◆ **Assigned task**: Among the entries that follow, find the lines containing the string "kept" and copy them.

# # # # # # #

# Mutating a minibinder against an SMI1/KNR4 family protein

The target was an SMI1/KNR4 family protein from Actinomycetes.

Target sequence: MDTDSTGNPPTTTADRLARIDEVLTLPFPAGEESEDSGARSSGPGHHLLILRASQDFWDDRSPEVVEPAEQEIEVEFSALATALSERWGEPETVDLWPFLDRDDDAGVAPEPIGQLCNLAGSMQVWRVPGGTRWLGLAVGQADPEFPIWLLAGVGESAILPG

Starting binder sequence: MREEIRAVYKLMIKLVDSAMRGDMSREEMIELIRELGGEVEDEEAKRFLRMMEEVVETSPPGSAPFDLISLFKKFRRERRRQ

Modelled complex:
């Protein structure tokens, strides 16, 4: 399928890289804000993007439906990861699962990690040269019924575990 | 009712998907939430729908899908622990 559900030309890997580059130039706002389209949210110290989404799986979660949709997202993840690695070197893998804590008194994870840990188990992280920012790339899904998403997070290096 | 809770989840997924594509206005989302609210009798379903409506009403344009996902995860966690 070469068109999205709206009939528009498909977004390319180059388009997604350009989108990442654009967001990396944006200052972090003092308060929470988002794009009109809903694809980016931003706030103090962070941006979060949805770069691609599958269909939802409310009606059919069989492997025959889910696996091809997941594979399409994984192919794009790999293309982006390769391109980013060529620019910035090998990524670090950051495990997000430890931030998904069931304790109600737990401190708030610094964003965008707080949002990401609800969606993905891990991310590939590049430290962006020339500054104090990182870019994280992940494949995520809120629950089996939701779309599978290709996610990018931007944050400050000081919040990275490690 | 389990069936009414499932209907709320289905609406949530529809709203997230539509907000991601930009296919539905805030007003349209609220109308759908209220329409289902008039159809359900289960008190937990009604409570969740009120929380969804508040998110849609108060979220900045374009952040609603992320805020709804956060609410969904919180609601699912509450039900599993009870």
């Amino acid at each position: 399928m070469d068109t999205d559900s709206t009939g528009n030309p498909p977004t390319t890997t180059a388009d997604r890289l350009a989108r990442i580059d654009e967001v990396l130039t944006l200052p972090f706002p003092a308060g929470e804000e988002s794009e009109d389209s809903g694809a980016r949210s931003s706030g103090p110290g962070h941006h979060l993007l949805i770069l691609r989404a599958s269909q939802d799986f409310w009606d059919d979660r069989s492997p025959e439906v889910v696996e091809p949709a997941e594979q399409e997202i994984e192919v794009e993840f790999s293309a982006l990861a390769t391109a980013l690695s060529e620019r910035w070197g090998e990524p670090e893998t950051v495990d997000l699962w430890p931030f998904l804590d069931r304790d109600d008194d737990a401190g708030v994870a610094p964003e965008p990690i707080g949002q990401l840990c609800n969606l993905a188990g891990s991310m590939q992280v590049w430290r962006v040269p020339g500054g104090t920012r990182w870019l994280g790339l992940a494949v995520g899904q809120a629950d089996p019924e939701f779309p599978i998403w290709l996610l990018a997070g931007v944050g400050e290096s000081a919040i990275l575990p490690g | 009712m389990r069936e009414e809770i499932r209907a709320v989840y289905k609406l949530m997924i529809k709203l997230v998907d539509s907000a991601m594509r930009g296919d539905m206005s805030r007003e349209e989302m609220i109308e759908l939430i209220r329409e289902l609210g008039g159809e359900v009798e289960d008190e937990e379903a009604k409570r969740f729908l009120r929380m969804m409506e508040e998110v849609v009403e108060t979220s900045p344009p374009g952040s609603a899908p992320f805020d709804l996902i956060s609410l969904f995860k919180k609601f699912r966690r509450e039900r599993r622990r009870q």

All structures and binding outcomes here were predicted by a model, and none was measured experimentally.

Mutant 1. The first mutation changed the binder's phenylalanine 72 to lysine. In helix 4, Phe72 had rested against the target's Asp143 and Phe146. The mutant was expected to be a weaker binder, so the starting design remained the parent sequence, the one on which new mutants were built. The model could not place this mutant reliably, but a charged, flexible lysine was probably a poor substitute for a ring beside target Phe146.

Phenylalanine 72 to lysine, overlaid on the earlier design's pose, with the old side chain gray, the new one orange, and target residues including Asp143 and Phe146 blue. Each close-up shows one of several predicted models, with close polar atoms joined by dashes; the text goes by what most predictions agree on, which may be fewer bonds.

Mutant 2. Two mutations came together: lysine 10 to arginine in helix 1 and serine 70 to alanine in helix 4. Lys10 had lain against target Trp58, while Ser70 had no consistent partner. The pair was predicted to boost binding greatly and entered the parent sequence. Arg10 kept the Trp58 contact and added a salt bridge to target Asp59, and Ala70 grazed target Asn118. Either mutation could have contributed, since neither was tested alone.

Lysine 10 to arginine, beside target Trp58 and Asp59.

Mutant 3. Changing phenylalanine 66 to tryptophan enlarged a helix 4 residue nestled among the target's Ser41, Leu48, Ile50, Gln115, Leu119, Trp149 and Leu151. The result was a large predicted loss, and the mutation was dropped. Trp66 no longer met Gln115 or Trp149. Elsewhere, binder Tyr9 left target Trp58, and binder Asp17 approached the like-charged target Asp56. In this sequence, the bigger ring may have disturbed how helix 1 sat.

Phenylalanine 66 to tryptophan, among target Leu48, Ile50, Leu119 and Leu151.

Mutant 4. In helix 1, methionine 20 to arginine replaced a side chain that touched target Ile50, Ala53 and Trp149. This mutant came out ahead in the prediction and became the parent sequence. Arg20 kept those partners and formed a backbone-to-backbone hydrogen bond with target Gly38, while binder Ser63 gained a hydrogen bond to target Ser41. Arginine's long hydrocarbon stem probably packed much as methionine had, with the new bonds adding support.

# # # # # # #

◆ **Completed exercise**:
Mutant 2. Two mutations came together: lysine 10 to arginine in helix 1 and serine 70 to alanine in helix 4. Lys10 had lain against target Trp58, while Ser70 had no consistent partner. The pair was predicted to boost binding greatly and entered the parent sequence. Arg10 kept the Trp58 contact and added a salt bridge to target Asp59, and Ala70 grazed target Asn118. Either mutation could have contributed, since neither was tested alone.
Mutant 4. In helix 1, methionine 20 to arginine replaced a side chain that touched target Ile50, Ala53 and Trp149. This mutant came out ahead in the prediction and became the parent sequence. Arg20 kept those partners and formed a backbone-to-backbone hydrogen bond with target Gly38, while binder Ser63 gained a hydrogen bond to target Ser41. Arginine's long hydrocarbon stem probably packed much as methionine had, with the new bonds adding support.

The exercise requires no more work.